- EXERCISE DIRECTIONS: No pictures in the copy, please: retype all the records exactly.

- MATERIAL FOR THE TASK:
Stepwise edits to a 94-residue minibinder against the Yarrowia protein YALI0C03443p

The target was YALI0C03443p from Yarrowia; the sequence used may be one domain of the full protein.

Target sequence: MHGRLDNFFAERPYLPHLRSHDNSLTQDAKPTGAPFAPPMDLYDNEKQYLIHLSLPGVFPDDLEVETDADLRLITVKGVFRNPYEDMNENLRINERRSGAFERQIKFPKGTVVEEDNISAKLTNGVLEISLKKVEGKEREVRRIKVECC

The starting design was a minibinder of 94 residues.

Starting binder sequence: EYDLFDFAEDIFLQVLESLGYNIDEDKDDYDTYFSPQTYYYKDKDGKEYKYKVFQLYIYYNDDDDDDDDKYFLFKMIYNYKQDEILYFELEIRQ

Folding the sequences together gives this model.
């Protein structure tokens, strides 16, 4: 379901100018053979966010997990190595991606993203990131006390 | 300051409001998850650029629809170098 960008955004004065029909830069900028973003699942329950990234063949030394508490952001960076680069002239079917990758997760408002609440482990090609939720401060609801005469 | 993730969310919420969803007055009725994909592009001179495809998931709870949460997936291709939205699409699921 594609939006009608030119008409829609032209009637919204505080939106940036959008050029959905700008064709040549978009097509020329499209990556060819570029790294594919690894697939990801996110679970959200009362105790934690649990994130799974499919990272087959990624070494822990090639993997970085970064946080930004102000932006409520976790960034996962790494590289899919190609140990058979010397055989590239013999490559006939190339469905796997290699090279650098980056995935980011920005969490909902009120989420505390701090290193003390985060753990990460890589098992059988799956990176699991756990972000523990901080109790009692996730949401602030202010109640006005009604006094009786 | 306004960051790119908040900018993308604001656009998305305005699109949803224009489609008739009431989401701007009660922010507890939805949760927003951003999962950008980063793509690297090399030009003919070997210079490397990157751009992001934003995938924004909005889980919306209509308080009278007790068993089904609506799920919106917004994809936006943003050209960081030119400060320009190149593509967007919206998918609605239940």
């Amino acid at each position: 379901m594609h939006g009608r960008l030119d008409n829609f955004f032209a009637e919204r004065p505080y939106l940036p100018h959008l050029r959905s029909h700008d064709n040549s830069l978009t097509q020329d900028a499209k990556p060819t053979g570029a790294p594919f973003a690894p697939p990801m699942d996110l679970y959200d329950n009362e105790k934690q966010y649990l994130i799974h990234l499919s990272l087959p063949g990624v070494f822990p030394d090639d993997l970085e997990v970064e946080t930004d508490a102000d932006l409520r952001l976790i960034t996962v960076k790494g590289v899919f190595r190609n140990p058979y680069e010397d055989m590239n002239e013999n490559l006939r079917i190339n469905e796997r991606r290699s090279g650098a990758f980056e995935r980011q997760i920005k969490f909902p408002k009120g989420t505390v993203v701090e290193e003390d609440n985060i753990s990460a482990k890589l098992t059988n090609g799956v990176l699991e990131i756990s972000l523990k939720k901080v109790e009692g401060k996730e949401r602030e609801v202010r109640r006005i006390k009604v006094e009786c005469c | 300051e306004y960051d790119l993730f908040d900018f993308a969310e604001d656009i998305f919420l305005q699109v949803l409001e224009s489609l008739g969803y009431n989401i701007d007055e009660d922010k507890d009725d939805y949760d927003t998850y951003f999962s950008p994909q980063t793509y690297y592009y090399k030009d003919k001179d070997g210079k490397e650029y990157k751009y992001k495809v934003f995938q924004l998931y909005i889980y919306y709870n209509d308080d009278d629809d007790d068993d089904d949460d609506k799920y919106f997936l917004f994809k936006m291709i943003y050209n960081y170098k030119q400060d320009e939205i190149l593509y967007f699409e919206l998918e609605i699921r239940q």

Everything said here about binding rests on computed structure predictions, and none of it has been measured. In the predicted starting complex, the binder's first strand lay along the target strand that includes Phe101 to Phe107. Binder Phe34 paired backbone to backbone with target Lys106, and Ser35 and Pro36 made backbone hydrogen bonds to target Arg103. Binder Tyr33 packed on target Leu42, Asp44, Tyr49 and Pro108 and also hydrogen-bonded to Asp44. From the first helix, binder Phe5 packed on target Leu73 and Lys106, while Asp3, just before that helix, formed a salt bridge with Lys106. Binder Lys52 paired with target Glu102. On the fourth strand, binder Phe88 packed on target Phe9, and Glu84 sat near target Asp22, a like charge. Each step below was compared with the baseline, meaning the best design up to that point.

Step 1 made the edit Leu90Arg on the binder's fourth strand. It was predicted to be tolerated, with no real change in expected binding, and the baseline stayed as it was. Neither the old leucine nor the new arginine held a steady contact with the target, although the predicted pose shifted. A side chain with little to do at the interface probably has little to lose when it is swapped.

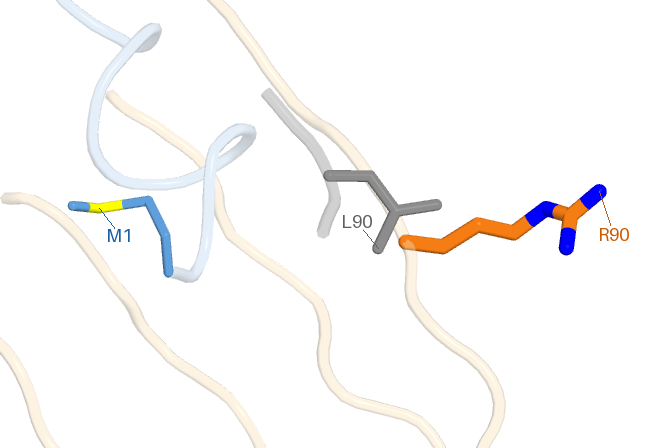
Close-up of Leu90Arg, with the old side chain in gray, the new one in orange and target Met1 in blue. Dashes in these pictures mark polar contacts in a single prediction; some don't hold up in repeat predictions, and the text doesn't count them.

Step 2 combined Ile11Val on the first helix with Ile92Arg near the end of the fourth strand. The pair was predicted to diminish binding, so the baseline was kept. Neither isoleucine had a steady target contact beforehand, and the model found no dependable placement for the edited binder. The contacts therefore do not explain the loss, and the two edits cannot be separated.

- SOLUTION FOR THIS TASK:
Stepwise edits to a 94-residue minibinder against the Yarrowia protein YALI0C03443p

The target was YALI0C03443p from Yarrowia; the sequence used may be one domain of the full protein.

Target sequence: MHGRLDNFFAERPYLPHLRSHDNSLTQDAKPTGAPFAPPMDLYDNEKQYLIHLSLPGVFPDDLEVETDADLRLITVKGVFRNPYEDMNENLRINERRSGAFERQIKFPKGTVVEEDNISAKLTNGVLEISLKKVEGKEREVRRIKVECC

The starting design was a minibinder of 94 residues.

Starting binder sequence: EYDLFDFAEDIFLQVLESLGYNIDEDKDDYDTYFSPQTYYYKDKDGKEYKYKVFQLYIYYNDDDDDDDDKYFLFKMIYNYKQDEILYFELEIRQ

Folding the sequences together gives this model.
């Protein structure tokens, strides 16, 4: 379901100018053979966010997990190595991606993203990131006390 | 300051409001998850650029629809170098 960008955004004065029909830069900028973003699942329950990234063949030394508490952001960076680069002239079917990758997760408002609440482990090609939720401060609801005469 | 993730969310919420969803007055009725994909592009001179495809998931709870949460997936291709939205699409699921 594609939006009608030119008409829609032209009637919204505080939106940036959008050029959905700008064709040549978009097509020329499209990556060819570029790294594919690894697939990801996110679970959200009362105790934690649990994130799974499919990272087959990624070494822990090639993997970085970064946080930004102000932006409520976790960034996962790494590289899919190609140990058979010397055989590239013999490559006939190339469905796997290699090279650098980056995935980011920005969490909902009120989420505390701090290193003390985060753990990460890589098992059988799956990176699991756990972000523990901080109790009692996730949401602030202010109640006005009604006094009786 | 306004960051790119908040900018993308604001656009998305305005699109949803224009489609008739009431989401701007009660922010507890939805949760927003951003999962950008980063793509690297090399030009003919070997210079490397990157751009992001934003995938924004909005889980919306209509308080009278007790068993089904609506799920919106917004994809936006943003050209960081030119400060320009190149593509967007919206998918609605239940």
């Amino acid at each position: 379901m594609h939006g009608r960008l030119d008409n829609f955004f032209a009637e919204r004065p505080y939106l940036p100018h959008l050029r959905s029909h700008d064709n040549s830069l978009t097509q020329d900028a499209k990556p060819t053979g570029a790294p594919f973003a690894p697939p990801m699942d996110l679970y959200d329950n009362e105790k934690q966010y649990l994130i799974h990234l499919s990272l087959p063949g990624v070494f822990p030394d090639d993997l970085e997990v970064e946080t930004d508490a102000d932006l409520r952001l976790i960034t996962v960076k790494g590289v899919f190595r190609n140990p058979y680069e010397d055989m590239n002239e013999n490559l006939r079917i190339n469905e796997r991606r290699s090279g650098a990758f980056e995935r980011q997760i920005k969490f909902p408002k009120g989420t505390v993203v701090e290193e003390d609440n985060i753990s990460a482990k890589l098992t059988n090609g799956v990176l699991e990131i756990s972000l523990k939720k901080v109790e009692g401060k996730e949401r602030e609801v202010r109640r006005i006390k009604v006094e009786c005469c | 300051e306004y960051d790119l993730f908040d900018f993308a969310e604001d656009i998305f919420l305005q699109v949803l409001e224009s489609l008739g969803y009431n989401i701007d007055e009660d922010k507890d009725d939805y949760d927003t998850y951003f999962s950008p994909q980063t793509y690297y592009y090399k030009d003919k001179d070997g210079k490397e650029y990157k751009y992001k495809v934003f995938q924004l998931y909005i889980y919306y709870n209509d308080d009278d629809d007790d068993d089904d949460d609506k799920y919106f997936l917004f994809k936006m291709i943003y050209n960081y170098k030119q400060d320009e939205i190149l593509y967007f699409e919206l998918e609605i699921r239940q």

Everything said here about binding rests on computed structure predictions, and none of it has been measured. In the predicted starting complex, the binder's first strand lay along the target strand that includes Phe101 to Phe107. Binder Phe34 paired backbone to backbone with target Lys106, and Ser35 and Pro36 made backbone hydrogen bonds to target Arg103. Binder Tyr33 packed on target Leu42, Asp44, Tyr49 and Pro108 and also hydrogen-bonded to Asp44. From the first helix, binder Phe5 packed on target Leu73 and Lys106, while Asp3, just before that helix, formed a salt bridge with Lys106. Binder Lys52 paired with target Glu102. On the fourth strand, binder Phe88 packed on target Phe9, and Glu84 sat near target Asp22, a like charge. Each step below was compared with the baseline, meaning the best design up to that point.

Step 1 made the edit Leu90Arg on the binder's fourth strand. It was predicted to be tolerated, with no real change in expected binding, and the baseline stayed as it was. Neither the old leucine nor the new arginine held a steady contact with the target, although the predicted pose shifted. A side chain with little to do at the interface probably has little to lose when it is swapped.

Close-up of Leu90Arg, with the old side chain in gray, the new one in orange and target Met1 in blue. Dashes in these pictures mark polar contacts in a single prediction; some don't hold up in repeat predictions, and the text doesn't count them.

Step 2 combined Ile11Val on the first helix with Ile92Arg near the end of the fourth strand. The pair was predicted to diminish binding, so the baseline was kept. Neither isoleucine had a steady target contact beforehand, and the model found no dependable placement for the edited binder. The contacts therefore do not explain the loss, and the two edits cannot be separated.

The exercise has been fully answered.